**Data shown:**
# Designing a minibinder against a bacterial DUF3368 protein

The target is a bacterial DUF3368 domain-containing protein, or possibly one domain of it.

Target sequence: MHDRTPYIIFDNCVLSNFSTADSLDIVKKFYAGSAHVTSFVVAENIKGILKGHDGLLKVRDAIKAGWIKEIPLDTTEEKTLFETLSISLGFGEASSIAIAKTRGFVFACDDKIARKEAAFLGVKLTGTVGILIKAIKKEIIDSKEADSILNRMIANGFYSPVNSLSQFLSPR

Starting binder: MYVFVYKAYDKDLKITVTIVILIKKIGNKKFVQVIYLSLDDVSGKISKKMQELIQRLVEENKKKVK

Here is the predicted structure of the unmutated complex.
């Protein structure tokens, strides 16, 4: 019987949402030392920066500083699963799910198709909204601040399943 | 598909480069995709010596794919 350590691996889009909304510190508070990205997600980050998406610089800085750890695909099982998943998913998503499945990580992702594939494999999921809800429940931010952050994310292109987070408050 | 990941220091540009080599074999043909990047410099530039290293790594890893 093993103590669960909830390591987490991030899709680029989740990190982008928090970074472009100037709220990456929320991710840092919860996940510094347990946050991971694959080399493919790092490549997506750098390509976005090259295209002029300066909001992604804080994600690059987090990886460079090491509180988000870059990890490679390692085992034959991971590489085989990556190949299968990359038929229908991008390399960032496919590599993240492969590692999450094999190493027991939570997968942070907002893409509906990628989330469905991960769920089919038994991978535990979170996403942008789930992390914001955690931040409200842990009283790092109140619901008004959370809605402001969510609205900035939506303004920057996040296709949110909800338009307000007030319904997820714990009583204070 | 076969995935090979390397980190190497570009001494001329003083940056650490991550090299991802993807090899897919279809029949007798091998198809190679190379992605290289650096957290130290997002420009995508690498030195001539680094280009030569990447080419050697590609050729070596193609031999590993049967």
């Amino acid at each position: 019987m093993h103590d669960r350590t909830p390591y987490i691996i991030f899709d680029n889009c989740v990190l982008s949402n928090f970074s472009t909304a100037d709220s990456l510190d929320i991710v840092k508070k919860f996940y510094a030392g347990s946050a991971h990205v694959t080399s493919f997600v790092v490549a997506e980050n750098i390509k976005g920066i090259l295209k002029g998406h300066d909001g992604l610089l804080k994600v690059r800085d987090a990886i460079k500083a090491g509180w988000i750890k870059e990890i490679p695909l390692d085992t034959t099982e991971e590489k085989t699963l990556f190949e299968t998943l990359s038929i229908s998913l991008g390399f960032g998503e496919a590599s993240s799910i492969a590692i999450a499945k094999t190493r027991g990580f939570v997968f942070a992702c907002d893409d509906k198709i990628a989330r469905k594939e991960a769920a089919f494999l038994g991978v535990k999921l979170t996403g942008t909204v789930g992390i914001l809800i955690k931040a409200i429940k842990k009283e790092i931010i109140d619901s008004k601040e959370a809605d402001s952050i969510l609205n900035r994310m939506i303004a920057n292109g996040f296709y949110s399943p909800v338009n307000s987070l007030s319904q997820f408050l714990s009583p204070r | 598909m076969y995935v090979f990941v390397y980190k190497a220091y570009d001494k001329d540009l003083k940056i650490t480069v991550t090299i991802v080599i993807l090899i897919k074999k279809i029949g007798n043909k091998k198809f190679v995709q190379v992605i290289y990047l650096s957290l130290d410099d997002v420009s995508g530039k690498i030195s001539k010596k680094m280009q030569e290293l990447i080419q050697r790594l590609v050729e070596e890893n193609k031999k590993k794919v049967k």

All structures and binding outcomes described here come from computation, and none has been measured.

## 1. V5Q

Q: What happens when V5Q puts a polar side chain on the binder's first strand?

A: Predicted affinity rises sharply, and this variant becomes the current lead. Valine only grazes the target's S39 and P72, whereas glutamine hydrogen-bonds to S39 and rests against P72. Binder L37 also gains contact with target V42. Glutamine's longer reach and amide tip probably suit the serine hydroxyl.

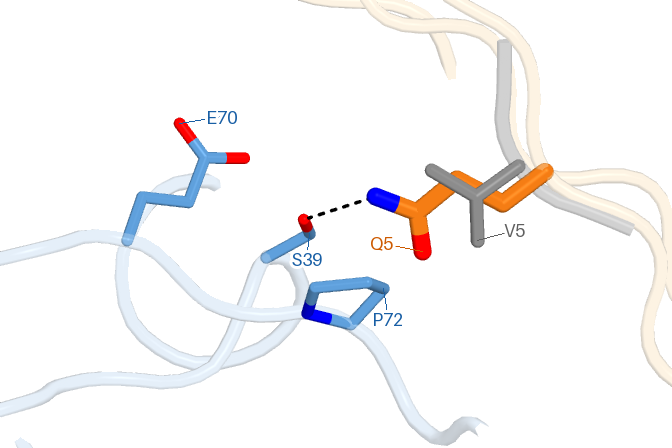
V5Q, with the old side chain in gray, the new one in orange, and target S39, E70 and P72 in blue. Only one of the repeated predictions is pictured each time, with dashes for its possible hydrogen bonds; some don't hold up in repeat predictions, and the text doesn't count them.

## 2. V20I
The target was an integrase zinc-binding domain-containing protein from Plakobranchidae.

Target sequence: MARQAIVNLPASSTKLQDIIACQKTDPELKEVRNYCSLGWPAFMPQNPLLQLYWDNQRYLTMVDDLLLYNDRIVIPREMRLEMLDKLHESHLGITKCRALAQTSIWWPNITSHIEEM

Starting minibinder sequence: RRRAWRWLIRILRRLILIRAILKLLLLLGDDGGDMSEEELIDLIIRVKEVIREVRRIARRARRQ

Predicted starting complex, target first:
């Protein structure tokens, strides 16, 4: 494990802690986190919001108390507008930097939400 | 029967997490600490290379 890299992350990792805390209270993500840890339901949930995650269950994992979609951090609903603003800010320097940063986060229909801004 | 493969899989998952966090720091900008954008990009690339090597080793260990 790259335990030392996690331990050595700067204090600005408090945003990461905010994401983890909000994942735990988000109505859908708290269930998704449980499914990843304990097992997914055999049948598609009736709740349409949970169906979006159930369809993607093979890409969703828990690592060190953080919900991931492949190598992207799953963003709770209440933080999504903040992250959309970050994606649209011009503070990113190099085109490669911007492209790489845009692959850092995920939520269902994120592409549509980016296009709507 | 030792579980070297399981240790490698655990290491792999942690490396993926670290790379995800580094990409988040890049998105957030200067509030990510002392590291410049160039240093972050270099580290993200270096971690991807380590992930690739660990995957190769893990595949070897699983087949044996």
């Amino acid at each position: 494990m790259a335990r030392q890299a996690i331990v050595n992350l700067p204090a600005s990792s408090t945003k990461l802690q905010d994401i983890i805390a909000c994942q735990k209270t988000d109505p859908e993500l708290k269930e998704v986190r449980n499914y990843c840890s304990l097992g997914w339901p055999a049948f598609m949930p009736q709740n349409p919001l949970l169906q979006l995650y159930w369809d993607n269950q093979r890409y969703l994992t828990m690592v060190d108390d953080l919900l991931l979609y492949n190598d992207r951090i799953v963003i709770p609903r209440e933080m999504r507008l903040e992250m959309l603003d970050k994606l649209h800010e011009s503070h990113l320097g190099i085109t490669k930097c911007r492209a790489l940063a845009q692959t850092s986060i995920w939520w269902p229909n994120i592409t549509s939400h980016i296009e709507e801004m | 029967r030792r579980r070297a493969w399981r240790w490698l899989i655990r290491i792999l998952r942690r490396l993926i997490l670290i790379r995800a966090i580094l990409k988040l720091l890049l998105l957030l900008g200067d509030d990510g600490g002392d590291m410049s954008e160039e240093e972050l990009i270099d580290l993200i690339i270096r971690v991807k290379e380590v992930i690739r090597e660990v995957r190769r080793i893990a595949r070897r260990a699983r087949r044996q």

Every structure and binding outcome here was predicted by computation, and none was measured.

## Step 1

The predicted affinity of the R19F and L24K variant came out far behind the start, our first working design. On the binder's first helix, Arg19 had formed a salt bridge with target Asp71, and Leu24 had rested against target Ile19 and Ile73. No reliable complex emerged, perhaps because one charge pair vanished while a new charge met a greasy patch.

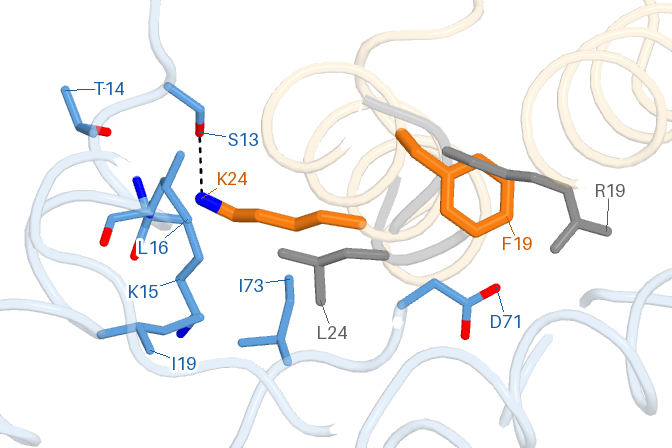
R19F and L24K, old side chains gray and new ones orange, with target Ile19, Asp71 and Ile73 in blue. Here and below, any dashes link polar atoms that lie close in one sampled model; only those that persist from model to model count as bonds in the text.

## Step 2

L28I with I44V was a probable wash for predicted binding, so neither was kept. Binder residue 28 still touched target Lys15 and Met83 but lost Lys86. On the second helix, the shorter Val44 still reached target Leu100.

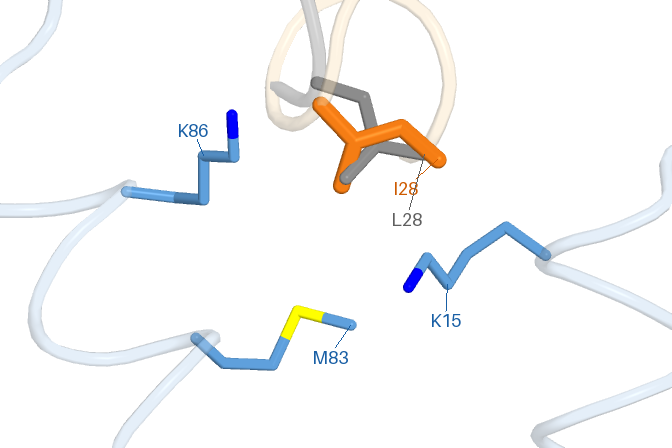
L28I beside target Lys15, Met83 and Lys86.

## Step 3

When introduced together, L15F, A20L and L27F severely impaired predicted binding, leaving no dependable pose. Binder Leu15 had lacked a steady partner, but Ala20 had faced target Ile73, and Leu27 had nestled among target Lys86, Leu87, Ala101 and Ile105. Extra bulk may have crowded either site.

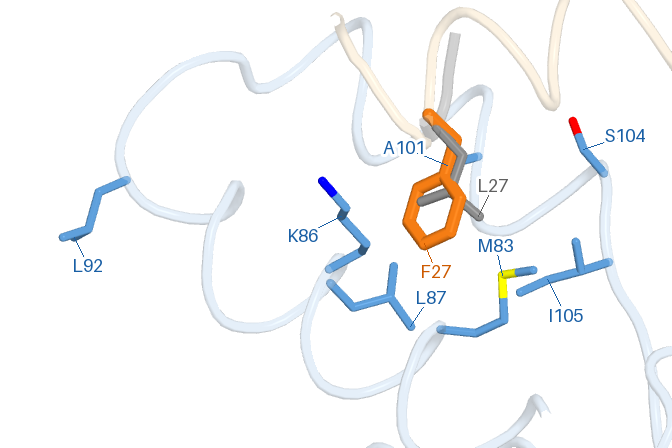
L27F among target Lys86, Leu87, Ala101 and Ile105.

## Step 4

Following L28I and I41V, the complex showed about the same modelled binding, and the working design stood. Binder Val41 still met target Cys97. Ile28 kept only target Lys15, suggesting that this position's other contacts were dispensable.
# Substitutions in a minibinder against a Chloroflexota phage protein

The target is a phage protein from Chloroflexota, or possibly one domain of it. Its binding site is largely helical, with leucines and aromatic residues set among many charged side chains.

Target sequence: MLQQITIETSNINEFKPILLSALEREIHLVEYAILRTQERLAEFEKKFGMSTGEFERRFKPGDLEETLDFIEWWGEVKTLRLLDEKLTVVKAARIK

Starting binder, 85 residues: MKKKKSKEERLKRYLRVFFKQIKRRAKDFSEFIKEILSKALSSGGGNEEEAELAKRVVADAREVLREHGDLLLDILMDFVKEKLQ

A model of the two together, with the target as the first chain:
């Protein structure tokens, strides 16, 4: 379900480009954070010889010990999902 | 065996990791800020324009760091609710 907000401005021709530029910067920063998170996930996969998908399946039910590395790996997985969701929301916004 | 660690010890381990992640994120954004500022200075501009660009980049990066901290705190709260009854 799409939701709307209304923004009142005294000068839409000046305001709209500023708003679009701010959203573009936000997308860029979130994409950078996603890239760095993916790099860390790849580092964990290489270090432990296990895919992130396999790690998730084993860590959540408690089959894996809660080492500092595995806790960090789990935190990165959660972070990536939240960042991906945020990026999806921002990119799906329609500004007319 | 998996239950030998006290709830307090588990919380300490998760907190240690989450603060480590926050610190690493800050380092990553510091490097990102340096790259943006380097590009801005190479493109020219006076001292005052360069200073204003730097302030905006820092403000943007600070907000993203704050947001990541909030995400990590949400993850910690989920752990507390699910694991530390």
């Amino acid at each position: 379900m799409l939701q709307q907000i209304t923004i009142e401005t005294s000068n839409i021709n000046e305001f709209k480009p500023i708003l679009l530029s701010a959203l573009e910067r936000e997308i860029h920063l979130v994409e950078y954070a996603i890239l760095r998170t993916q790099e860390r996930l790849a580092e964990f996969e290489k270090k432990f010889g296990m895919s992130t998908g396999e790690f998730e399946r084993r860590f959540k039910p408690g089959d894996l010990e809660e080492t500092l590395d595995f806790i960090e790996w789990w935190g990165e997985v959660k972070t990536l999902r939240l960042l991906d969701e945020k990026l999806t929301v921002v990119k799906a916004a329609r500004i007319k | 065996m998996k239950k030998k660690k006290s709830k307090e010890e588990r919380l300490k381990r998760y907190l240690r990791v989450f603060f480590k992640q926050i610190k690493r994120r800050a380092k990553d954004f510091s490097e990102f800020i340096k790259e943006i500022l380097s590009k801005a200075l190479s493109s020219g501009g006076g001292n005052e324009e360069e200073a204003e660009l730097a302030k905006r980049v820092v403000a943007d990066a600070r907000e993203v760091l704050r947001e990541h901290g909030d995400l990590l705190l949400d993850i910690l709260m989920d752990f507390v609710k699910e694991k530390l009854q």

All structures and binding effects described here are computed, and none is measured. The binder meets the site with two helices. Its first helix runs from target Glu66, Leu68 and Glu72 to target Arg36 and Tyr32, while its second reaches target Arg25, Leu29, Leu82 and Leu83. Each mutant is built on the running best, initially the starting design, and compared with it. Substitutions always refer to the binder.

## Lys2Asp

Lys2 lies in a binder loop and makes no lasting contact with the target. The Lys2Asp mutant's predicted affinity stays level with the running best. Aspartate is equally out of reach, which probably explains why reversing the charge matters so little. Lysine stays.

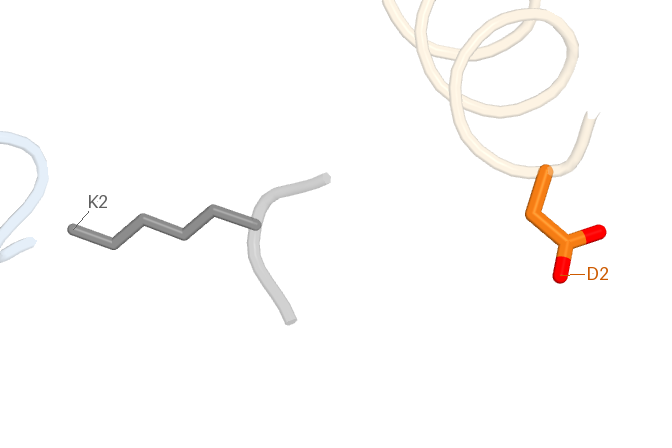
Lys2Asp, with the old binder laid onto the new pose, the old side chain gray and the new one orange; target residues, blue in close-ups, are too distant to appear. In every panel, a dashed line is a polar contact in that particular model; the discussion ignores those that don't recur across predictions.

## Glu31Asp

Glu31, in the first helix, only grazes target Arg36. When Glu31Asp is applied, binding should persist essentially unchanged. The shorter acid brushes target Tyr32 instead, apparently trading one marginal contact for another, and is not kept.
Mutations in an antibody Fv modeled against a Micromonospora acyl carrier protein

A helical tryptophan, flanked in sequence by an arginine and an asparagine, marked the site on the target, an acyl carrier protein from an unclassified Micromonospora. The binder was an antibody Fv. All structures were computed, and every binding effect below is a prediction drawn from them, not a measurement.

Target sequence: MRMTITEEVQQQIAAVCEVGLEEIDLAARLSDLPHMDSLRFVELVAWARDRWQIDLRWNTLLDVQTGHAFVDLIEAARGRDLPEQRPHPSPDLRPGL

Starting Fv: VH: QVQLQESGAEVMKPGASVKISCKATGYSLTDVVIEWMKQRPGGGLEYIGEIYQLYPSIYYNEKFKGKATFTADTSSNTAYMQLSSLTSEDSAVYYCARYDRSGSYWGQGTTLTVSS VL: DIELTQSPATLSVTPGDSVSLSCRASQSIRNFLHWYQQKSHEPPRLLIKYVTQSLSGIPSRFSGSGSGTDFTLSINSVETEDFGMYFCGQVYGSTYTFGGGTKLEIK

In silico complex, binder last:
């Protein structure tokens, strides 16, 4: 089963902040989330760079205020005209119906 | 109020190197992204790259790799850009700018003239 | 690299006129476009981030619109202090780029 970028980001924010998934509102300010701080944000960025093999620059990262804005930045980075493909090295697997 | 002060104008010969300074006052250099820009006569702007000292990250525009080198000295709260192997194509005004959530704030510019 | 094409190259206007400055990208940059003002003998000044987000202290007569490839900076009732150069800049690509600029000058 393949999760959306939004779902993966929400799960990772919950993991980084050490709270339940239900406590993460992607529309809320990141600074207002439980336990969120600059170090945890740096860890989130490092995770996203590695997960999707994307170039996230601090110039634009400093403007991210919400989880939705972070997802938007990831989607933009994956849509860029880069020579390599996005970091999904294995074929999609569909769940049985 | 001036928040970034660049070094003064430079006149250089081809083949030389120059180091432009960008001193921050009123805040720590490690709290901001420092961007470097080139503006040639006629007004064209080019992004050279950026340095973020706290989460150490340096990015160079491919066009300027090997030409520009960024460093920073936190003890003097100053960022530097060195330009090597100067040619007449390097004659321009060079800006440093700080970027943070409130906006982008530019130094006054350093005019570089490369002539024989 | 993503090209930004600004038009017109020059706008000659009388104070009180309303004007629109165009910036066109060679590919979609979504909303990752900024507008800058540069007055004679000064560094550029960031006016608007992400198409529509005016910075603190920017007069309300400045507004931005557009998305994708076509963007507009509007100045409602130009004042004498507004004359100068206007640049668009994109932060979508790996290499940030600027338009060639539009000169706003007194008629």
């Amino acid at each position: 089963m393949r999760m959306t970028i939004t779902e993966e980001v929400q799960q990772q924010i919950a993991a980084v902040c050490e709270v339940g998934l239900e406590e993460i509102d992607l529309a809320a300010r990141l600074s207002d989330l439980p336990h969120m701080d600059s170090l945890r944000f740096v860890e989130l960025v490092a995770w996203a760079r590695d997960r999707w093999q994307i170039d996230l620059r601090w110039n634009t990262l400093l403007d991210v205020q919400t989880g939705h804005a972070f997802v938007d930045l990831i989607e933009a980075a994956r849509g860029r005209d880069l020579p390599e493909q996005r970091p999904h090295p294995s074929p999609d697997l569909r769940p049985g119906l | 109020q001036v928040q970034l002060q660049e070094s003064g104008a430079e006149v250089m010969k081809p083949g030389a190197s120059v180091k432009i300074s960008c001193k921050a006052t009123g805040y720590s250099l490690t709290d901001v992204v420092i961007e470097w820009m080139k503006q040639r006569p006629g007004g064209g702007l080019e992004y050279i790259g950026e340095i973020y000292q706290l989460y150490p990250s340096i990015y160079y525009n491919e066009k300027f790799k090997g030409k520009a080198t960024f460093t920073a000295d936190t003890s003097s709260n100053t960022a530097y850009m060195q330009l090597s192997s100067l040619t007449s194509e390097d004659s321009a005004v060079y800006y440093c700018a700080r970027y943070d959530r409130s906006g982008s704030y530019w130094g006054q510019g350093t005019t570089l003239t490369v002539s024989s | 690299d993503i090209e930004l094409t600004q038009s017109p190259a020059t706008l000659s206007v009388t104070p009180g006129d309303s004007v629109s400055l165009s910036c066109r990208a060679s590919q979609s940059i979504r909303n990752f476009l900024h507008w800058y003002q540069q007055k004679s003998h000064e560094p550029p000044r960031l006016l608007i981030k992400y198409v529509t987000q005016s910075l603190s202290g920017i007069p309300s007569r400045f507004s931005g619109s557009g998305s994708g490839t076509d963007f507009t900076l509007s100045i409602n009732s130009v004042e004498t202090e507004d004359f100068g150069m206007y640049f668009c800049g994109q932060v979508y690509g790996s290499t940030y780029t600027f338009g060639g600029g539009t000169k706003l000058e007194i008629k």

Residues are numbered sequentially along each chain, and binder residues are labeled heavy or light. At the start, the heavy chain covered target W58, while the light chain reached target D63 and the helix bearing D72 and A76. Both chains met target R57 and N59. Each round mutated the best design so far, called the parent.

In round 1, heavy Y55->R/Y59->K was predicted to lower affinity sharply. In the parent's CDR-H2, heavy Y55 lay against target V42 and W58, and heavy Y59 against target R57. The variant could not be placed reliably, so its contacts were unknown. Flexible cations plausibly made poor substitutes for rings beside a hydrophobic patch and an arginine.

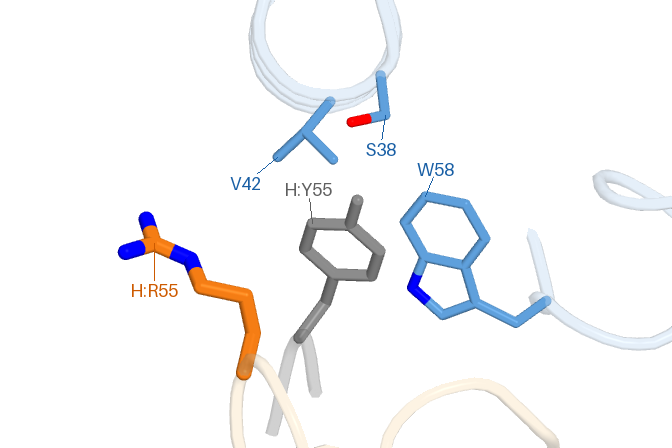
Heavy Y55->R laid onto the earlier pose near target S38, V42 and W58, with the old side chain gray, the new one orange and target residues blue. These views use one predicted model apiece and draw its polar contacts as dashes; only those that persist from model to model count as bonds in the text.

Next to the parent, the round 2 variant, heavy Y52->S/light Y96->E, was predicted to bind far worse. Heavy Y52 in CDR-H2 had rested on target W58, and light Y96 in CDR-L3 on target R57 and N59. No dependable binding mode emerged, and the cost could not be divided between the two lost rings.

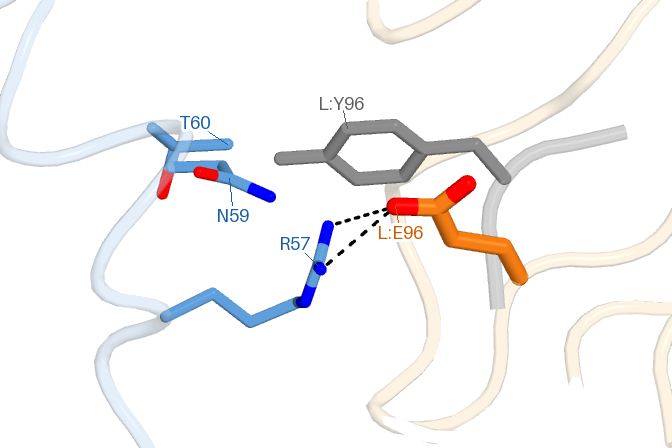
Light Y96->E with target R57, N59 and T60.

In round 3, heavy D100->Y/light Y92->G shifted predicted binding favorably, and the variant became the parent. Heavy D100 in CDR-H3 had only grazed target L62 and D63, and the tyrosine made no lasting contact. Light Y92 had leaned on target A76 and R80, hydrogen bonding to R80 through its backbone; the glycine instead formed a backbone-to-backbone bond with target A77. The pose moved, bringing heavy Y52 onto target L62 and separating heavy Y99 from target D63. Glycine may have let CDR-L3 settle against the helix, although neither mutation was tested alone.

**Activity:**
Say how many lines of the records contain the word "carrier", and give no other output.

**Answer below:**
2